A existência de um relacionamento efetivo entre profissional-usuário acarretará em impactos positivos tanto para usuários como para profissionais25. A insatisfação dos usuários quanto aos serviços prestados ocasiona insatisfação dos próprios trabalhadores12.
O discurso exemplifica essa situação, uma vez que os profissionais expressam que ausência de condições adequadas para exercer o trabalho com qualidade e resolutividade é fator de tensão na relação com os usuários. Pelo discurso, pode-se perceber que os entrevistados acreditam que há uma incompreensão por parte dos usuários acerca das condições reais e limitantes para realização do trabalho, impedindo-os de entender que o atendimento não está sendo feito por falta de condições. Essa conjuntura desestabiliza o relacionamento entre os trabalhadores de saúde e a comunidade.
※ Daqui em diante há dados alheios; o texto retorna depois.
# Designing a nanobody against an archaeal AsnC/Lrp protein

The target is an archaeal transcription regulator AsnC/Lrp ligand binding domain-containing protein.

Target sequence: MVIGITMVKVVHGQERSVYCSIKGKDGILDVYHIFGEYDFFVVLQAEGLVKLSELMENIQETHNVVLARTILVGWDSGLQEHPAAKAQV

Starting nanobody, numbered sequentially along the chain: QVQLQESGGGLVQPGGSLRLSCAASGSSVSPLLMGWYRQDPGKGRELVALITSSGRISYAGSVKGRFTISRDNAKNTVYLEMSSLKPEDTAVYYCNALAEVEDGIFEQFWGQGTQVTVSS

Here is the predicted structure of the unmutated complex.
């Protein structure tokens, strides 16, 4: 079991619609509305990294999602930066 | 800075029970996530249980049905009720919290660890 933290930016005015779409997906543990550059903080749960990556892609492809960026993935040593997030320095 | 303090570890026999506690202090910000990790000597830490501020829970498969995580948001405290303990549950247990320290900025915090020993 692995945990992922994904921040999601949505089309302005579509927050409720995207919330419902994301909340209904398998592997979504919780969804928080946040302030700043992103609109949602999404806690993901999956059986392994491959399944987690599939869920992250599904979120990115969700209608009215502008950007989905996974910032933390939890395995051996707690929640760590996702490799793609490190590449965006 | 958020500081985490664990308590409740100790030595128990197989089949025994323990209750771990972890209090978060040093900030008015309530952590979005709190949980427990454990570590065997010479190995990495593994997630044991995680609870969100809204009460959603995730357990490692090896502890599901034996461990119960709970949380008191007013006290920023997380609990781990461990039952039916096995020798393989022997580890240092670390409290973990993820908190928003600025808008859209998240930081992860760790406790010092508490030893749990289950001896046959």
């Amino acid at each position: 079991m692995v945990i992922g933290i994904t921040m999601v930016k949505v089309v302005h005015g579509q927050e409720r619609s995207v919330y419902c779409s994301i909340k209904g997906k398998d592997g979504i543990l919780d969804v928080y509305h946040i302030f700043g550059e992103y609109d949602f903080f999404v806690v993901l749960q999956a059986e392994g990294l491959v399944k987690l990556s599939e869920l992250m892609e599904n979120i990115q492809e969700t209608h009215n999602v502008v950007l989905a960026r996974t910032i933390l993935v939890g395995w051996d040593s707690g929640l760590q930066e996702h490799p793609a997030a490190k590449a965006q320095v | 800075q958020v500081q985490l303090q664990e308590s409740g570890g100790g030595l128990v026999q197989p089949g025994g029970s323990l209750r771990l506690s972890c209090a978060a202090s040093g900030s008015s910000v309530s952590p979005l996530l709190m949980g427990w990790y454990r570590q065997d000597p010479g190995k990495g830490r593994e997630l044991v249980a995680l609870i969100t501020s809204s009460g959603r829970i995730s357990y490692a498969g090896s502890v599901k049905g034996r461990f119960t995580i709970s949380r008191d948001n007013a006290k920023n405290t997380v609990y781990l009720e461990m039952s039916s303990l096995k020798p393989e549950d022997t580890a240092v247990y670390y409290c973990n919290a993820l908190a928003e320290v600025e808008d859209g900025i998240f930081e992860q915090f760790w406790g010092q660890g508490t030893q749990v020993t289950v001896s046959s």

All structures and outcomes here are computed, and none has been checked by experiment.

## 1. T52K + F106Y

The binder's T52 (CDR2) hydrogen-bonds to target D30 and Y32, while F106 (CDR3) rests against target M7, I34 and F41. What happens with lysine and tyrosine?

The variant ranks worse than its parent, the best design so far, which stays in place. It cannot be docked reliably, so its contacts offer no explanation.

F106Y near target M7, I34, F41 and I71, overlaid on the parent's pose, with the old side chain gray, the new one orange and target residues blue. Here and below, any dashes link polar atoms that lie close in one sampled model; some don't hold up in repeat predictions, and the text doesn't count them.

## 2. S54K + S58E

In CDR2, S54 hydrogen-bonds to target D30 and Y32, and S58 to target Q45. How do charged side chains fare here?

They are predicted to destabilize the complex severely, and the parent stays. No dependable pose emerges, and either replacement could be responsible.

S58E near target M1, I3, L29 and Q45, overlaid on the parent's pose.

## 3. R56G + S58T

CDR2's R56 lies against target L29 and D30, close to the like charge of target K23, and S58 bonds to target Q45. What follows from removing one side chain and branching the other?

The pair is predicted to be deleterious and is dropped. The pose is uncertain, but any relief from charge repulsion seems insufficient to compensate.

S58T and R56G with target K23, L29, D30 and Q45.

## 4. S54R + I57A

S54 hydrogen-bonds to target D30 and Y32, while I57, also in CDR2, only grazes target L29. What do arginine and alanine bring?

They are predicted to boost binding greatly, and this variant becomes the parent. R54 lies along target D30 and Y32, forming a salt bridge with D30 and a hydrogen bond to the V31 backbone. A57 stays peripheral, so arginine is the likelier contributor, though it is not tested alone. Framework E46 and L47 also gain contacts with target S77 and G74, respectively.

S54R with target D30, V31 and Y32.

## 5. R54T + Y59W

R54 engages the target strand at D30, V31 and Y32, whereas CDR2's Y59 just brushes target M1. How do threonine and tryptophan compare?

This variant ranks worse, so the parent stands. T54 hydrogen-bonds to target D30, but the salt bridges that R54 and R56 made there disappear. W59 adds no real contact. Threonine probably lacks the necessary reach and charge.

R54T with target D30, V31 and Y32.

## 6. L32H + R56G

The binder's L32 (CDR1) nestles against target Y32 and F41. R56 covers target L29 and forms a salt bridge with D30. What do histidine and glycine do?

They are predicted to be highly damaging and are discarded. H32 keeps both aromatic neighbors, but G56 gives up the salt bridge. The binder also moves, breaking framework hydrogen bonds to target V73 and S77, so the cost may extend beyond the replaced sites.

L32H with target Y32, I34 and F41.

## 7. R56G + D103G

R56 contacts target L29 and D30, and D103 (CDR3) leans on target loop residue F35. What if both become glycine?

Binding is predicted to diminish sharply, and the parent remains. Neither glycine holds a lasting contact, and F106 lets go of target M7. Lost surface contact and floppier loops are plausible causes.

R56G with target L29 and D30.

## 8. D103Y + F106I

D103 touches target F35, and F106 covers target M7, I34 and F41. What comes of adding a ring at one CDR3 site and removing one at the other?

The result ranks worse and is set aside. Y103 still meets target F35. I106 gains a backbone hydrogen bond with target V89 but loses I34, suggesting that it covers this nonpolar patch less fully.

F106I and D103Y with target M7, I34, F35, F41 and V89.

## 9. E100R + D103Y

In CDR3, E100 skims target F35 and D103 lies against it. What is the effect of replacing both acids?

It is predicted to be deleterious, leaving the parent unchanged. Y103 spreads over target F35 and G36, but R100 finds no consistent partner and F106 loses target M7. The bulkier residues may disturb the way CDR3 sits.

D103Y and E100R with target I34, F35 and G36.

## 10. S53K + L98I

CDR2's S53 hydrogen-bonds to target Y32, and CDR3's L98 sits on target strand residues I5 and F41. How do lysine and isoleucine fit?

[...] eu entendo que o acolhimento da secretária de saúde, dos gestores, contribui com a minha qualidade de vida no trabalho, porque, muitas vezes, o gestor não procura saber a necessidade do profissional, a gente fica bastante isolado, geralmente, não existe um contato, uma aproximação maior. A gente fica recebendo as ordens e temos a impressão de que essas pessoas não têm uma noção clara do que acontece aqui. Eles se preocupam muito mais com os usuários do que com os profissionais. Mas, se o profissional não tem uma qualidade de vida boa, como é que vai ficar o usuário que é a finalidade disso tudo. Então, a gestão, muitas vezes, ela não colabora com a gente, a gente se sente bastante desvalorizado quanto profissional (01-02-09-18-19-23-27-33-39-48-67-70-82-85-88-89-90-95-97-102-113-119-123-138-144-150-151-153-158-169-173-178-179-189-198-225).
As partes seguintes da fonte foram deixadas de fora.